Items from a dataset
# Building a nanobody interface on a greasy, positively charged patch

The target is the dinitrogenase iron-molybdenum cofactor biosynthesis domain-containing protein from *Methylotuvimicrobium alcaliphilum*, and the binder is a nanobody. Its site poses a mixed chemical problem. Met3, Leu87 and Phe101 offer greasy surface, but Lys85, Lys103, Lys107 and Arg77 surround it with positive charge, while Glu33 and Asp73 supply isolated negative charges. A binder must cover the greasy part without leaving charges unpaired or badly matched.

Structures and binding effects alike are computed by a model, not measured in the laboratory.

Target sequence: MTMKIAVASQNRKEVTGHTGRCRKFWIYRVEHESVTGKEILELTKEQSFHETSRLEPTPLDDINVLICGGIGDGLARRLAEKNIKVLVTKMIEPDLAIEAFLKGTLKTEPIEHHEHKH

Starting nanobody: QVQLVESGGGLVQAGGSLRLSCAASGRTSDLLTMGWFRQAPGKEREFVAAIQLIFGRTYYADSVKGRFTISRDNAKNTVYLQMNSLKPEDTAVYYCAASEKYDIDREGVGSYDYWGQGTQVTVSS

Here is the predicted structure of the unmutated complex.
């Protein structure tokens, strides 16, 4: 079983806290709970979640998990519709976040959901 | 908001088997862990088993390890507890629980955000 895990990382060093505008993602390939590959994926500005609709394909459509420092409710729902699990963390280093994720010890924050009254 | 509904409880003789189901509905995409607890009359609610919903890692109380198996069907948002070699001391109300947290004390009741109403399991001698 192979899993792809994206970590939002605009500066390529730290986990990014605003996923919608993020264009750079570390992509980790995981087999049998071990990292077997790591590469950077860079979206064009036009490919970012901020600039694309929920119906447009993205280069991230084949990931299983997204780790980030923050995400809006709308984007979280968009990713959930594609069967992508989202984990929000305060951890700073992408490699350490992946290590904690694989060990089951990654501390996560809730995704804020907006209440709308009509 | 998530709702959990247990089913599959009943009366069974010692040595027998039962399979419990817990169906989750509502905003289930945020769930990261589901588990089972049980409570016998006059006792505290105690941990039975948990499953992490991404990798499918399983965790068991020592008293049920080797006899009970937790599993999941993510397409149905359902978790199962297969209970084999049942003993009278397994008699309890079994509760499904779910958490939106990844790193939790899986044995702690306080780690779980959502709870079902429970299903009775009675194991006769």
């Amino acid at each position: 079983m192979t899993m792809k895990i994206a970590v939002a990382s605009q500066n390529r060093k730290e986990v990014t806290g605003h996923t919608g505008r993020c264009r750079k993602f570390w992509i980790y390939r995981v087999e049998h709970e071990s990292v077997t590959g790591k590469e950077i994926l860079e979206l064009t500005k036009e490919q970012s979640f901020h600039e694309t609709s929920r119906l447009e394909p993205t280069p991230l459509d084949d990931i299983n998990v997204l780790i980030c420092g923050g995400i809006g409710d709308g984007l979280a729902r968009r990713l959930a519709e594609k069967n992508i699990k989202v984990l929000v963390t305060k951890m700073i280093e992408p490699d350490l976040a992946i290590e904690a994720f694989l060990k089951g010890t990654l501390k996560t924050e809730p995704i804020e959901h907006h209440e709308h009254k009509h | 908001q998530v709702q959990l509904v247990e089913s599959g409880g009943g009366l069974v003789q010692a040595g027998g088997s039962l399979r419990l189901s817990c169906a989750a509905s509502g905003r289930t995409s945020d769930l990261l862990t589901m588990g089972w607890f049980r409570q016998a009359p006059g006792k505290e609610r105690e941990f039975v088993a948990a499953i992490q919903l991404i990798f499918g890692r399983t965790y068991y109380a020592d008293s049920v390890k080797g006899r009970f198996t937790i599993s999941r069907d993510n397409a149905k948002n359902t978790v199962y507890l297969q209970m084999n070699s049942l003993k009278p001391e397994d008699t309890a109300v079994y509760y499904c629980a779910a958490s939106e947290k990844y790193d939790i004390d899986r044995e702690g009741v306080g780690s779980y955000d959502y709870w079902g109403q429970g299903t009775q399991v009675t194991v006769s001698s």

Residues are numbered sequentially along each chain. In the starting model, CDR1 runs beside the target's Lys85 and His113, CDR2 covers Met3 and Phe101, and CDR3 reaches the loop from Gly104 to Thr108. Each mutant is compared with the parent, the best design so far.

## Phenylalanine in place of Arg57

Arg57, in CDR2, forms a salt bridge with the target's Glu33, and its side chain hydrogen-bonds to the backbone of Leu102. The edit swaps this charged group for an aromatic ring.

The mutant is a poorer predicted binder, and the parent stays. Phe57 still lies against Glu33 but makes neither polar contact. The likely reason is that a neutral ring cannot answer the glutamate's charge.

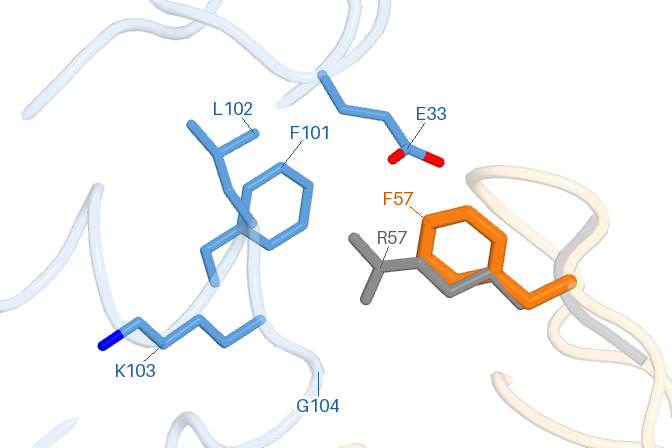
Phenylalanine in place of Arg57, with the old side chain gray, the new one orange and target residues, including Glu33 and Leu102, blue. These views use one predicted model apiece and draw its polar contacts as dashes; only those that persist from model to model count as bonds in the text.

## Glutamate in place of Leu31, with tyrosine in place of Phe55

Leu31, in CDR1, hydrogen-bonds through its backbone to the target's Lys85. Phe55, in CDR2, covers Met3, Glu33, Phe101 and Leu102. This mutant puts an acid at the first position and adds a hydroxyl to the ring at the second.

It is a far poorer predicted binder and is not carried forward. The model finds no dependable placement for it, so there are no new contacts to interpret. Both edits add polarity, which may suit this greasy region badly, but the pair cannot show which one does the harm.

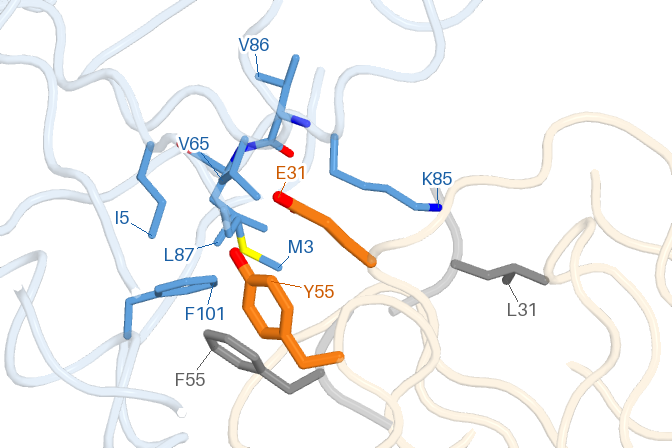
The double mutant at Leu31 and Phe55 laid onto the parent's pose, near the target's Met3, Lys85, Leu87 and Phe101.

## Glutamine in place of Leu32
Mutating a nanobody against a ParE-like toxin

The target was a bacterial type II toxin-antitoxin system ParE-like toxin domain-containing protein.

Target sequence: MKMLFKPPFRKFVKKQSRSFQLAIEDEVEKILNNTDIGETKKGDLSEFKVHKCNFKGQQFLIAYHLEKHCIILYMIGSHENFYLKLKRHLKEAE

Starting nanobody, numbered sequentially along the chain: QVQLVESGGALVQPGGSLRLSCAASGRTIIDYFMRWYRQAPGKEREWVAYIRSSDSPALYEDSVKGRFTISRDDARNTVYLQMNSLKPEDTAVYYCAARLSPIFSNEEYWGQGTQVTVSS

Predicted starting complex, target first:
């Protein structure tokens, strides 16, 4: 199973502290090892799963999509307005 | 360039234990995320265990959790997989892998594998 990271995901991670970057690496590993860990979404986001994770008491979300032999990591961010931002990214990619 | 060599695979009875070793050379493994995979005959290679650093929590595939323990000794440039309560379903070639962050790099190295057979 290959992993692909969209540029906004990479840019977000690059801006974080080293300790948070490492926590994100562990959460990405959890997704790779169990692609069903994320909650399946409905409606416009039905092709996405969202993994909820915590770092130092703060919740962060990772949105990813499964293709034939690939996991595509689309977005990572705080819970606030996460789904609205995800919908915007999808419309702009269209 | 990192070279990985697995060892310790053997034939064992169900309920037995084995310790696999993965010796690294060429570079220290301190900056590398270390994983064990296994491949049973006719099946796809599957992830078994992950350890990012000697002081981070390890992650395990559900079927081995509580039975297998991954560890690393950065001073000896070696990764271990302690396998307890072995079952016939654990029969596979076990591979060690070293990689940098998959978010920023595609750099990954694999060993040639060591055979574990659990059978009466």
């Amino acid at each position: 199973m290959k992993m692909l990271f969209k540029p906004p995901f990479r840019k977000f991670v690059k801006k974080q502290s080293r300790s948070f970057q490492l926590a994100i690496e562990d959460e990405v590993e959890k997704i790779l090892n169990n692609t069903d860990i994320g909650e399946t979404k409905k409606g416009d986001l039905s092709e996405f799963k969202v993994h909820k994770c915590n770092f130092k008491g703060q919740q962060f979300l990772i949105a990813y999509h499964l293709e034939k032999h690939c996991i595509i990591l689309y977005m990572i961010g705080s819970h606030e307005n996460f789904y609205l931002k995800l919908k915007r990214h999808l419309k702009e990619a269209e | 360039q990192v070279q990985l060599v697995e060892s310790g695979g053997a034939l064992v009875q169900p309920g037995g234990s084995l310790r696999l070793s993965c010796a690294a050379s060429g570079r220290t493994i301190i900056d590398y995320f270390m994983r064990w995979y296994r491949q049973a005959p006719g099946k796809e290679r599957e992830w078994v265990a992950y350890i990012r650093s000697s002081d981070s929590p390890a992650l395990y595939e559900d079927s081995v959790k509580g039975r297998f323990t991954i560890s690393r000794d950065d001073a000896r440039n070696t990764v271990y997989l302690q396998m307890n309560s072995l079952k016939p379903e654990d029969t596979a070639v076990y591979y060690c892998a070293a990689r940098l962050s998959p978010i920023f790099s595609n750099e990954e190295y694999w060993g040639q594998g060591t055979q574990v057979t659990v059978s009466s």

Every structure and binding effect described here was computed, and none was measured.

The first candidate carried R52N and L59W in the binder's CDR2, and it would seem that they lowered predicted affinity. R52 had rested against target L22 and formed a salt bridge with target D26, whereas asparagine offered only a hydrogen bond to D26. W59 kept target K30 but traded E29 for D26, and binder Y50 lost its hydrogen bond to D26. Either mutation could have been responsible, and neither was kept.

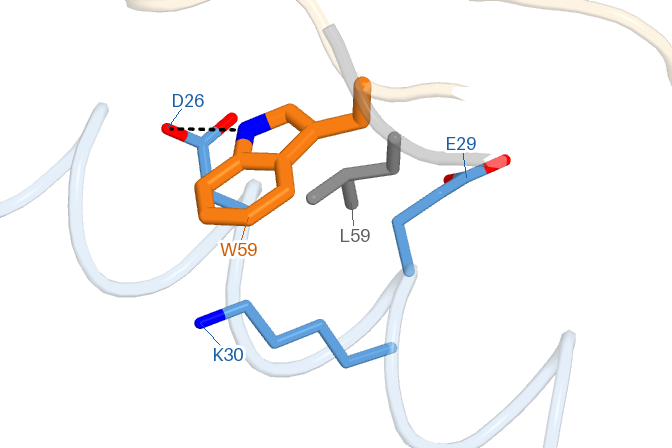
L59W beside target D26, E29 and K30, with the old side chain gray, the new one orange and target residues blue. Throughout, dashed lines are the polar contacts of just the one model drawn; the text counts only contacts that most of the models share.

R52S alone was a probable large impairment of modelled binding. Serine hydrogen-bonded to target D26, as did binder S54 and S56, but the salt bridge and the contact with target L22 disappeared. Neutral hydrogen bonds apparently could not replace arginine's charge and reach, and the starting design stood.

### Exercise directions
Lines that hold the word "Phenylalanine" are the ones to copy from the entries above.

### Answer to this task
## Phenylalanine in place of Arg57
Phenylalanine in place of Arg57, with the old side chain gray, the new one orange and target residues, including Glu33 and Leu102, blue. These views use one predicted model apiece and draw its polar contacts as dashes; only those that persist from model to model count as bonds in the text.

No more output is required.